THE WORLD’S foremost advocate for climate action and the country’s top environmental legislator on Monday called for a greater switch to renewable energy in the Philippines and around the world, citing a global trend to abandon fossil fuels for solar, wind and other zero-carbon energy sources.

Former US Vice President Al Gore, chair of the Climate Reality Project, and Sen. Loren Legarda pointed out the seeming paradox in the Philippines’ stance on climate change Monday at the opening day of the Manila leg of Gore’s international climate action training.

For while the Philippines helped in reaching global consensus to limit the global temperature rise to below 2 degrees Celsius at the historic Paris climate talks last December, it is forging ahead with the construction of 25 coal-fired power plants in the country in the next decade.

“Philippine consumption of coal has been on the upswing, which increased by 27 percent between 2012 and 2014. If global projections point to a decline in the share of coal in power generation, why is the Philippines taking the opposite track?” Legarda said in her speech.

25 coal plants

She said government’s solution to the Philippines’ projected need for 13,167 megawatts of power by 2030 was to resort to the “easy and affordable” yet pollutive solution of putting up more coal-fed power plants, contrary to the global direction it advocated in Paris.

The 25 planned facilities have been granted environmental compliance certificates and “are now either operational or under construction,” Legarda said.

What the “easy and affordable” explanation fails to consider is the fact that there are external costs to coal, which, if considered, would render the coal-fired power plant as one of the most expensive forms of power generation.

“Coal-fired power plants’ impacts on health, air quality, climate and life—above anything else—are more vital considerations,” said Legarda, who helped organize Gore’s three-day visit to Manila.

She vowed to spend her remaining three years in the Senate to work toward a ban on coal-fired power plants.

“We will push for the progressive reduction of least-efficient coal-fired power plants and will work toward banning their construction,” said Legarda, the Global Champion for Resilience of the United Nations’ International Strategy for Disaster Reduction (UNISDR).

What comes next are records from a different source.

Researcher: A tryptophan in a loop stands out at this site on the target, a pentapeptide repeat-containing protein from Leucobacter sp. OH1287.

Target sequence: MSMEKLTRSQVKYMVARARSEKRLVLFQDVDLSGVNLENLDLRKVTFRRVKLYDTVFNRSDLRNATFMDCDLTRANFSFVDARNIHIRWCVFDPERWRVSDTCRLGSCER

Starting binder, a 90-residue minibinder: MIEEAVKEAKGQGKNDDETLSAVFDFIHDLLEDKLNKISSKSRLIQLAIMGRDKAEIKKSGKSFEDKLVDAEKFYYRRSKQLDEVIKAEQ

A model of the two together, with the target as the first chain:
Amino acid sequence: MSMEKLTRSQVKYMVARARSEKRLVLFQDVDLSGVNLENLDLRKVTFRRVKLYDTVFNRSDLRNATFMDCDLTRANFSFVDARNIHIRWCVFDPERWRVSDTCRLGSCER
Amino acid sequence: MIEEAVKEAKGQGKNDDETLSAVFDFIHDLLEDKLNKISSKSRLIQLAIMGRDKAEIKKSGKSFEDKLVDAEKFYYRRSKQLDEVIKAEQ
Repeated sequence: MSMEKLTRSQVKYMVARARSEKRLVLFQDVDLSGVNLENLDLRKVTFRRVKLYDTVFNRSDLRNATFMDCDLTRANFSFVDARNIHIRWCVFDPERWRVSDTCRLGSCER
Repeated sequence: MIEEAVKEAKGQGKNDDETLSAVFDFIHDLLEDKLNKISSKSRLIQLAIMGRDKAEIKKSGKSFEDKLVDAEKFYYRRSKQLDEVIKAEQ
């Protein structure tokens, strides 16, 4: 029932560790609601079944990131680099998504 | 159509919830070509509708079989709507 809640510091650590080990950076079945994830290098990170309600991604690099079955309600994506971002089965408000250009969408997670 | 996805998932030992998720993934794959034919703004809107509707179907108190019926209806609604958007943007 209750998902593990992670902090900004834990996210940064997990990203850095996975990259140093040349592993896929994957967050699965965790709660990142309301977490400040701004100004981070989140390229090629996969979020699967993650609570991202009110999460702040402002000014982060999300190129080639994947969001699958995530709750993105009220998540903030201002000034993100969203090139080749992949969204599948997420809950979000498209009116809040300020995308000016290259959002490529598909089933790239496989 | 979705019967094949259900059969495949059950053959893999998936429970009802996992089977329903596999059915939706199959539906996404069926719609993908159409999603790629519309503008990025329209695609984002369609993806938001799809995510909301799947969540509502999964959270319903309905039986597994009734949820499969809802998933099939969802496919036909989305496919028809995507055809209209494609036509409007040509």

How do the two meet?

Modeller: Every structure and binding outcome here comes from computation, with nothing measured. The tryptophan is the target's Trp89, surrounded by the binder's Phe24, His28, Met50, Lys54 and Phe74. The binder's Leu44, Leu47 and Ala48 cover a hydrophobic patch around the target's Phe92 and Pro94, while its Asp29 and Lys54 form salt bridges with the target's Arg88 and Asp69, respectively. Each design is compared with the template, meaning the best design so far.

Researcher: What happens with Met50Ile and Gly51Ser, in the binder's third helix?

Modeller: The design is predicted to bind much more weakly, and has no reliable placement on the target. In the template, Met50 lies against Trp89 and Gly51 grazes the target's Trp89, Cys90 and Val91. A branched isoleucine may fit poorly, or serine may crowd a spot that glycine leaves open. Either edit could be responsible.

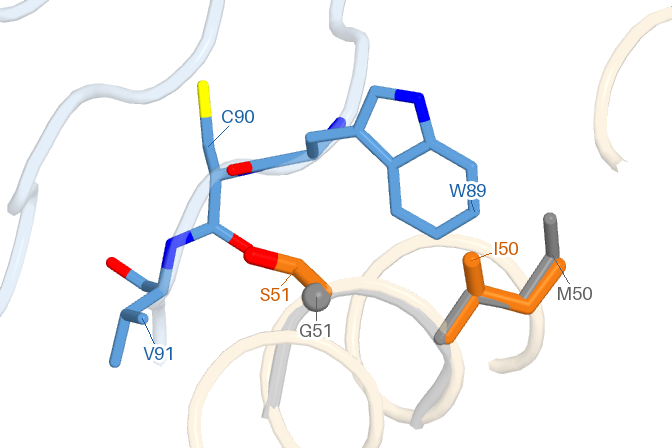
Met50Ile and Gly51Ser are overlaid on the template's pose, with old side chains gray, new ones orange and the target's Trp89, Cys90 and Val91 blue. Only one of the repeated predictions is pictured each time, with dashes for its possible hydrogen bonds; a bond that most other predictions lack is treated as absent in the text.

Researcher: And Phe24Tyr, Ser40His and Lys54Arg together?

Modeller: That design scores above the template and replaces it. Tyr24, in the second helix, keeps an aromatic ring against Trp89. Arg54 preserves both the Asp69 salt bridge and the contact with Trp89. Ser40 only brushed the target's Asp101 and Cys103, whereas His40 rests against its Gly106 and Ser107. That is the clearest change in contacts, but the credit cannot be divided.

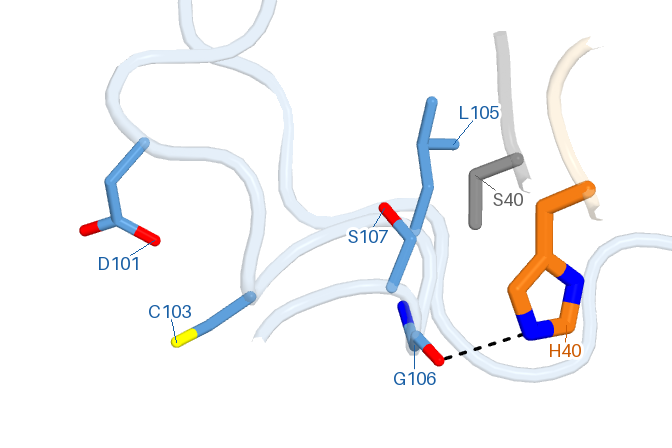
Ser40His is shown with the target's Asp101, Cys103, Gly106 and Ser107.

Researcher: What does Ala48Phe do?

Gore hopes the Manila climate training could bring attention to the irony, saying in his two-hour presentation: “The Philippines is now about to build more coal plants. Maybe, maybe not. Maybe we can have an impact on that.”

PH lagging

He presented slides that showed how the Philippines was lagging in the shift to renewable energy, even as developing countries like Pakistan, Chile and Bangladesh have increased use of renewable sources, primarily solar power.

The United States, one of the world’s biggest energy consumers, is abandoning coal-fed power plants. Currently, coal-sourced power accounts for 0.01 percent of the national total, while the highest are wind and solar energy, each accounting for a third of the supply.

“All the proposed [coal-fired power] plants have been defeated by public opposition. These are all plants where retirement has been announced,” Gore said.

In the Philippines, coal accounted for 29 percent of electricity production in 2014, while oil was the source of 23 percent of power. Hydroelectric power is at 18 percent, natural gas at 14 percent, geothermal at 10 percent, and waste at 4 percent.

Accounting for only 2 percent of electricity production are solar, wind and biomass altogether amid the global decline in fossil fuel use and the “exponential growth” of renewable energy use.

Gore said the sun produced “enough energy every single hour to provide the entire world’s full energy use for a year.”